Outro ponto de atenção é a solidão contemporânea, que favorece o surgimento de vínculos intensos com objetos inanimados como forma de suprir necessidades afetivas. É compreensível que, diante da falta de suporte social ou familiar, a pessoa busque alternativas emocionais. Mas é essencial que haja acompanhamento psicológico para garantir que o bebê reborn não se torne um substituto permanente para relações humanas.
A psicologia não condena o uso dos bonecos. Pelo contrário: reconhece seu valor simbólico como instrumento temporário de acolhimento e reconstrução emocional. A questão central está na vigilância sobre o tempo e a função que esse objeto passa a ocupar na vida da pessoa. Quando o bebê reborn é um recurso dentro de um processo terapêutico, ele pode ser muito útil. O problema surge quando ele se transforma em uma prisão emocional, impedindo que o indivíduo elabore suas perdas, estabeleça novos projetos de vida e se reconecte com o mundo real. Em tempos de vínculos frágeis e dores invisíveis, os bebês reborn revelam uma realidade urgente: a necessidade crescente de acolhimento emocional verdadeiro, que respeite a complexidade dos lutos e das ausências — e que estimule, sempre que possível, o resgate da capacidade de viver plenamente.

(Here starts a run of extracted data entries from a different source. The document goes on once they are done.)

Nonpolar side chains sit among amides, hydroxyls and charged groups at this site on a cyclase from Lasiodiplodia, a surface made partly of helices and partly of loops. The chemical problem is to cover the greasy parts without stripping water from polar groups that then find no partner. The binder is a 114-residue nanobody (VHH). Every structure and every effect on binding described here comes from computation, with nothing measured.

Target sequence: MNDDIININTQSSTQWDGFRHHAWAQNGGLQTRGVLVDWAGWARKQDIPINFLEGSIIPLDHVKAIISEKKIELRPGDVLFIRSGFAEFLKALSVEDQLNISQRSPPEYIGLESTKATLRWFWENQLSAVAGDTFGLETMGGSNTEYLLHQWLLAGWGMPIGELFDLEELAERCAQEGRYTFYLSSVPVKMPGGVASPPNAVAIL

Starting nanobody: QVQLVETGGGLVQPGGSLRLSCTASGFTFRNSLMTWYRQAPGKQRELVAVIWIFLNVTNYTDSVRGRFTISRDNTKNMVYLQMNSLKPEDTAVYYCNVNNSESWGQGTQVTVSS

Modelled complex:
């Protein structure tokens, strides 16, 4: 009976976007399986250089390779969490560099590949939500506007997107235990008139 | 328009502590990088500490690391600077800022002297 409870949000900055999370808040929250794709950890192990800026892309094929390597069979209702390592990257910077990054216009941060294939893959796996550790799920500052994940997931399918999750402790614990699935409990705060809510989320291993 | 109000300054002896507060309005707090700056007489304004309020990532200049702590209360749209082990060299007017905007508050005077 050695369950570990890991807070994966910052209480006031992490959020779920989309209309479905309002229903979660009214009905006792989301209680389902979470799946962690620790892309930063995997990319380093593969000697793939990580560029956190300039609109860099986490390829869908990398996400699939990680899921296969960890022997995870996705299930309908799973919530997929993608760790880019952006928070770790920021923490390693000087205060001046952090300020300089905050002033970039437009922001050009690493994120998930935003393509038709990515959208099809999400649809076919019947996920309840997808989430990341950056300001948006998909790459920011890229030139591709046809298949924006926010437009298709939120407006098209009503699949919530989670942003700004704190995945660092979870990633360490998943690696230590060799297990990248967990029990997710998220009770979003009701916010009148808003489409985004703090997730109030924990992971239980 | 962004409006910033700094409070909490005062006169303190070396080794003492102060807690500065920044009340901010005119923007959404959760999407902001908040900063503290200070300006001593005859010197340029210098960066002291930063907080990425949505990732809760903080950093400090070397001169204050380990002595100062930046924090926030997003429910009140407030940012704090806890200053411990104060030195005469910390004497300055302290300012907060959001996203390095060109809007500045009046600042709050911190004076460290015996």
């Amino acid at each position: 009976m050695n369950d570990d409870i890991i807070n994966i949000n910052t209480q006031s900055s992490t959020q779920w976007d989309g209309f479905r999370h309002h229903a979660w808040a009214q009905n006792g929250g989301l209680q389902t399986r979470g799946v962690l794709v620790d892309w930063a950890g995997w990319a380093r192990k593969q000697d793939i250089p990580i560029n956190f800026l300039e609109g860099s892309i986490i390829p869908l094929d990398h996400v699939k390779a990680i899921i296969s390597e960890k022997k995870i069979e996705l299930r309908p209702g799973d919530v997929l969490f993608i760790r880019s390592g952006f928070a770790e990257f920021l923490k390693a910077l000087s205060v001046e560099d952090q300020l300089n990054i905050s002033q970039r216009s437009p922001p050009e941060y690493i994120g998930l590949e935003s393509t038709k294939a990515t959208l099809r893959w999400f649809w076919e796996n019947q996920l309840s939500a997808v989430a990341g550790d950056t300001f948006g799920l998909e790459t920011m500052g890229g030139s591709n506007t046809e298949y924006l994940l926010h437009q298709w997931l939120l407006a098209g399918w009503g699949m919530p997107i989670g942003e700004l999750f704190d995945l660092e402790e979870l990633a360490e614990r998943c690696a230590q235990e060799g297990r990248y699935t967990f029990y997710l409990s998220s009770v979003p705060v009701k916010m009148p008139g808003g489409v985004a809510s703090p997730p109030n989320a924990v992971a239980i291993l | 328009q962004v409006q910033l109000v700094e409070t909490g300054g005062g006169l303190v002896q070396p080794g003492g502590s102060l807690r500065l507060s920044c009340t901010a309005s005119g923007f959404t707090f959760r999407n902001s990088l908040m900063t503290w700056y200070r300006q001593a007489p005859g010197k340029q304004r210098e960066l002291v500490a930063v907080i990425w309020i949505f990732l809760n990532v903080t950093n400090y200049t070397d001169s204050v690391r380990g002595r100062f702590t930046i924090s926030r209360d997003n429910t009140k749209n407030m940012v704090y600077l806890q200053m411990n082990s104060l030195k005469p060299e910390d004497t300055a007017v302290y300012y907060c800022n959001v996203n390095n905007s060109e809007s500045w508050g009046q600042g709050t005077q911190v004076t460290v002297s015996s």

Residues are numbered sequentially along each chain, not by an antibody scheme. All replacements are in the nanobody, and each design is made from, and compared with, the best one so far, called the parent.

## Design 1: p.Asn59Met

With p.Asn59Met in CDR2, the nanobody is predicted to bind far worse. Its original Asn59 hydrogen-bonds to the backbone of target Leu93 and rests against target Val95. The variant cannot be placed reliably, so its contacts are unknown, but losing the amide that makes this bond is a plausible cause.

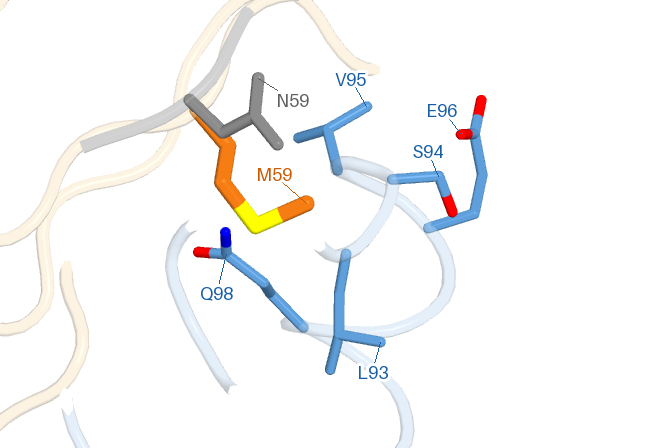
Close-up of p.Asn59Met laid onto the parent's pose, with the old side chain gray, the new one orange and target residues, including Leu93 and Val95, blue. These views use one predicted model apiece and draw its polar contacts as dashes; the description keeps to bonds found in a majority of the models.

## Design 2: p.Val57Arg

Roberta Passos*atua há mais de 14 anos como Psicóloga Clínica e Psicopedagoga, com especialização em Neuropsicologia pelo IPQ-FMUSP. Atende crianças, adolescentes e adultos em diversas queixas, entre elas dificuldades de aprendizagem. Nos links abaixo, confira artigos sobre diversos assuntos, enviados ao #OxeRecife para publicação.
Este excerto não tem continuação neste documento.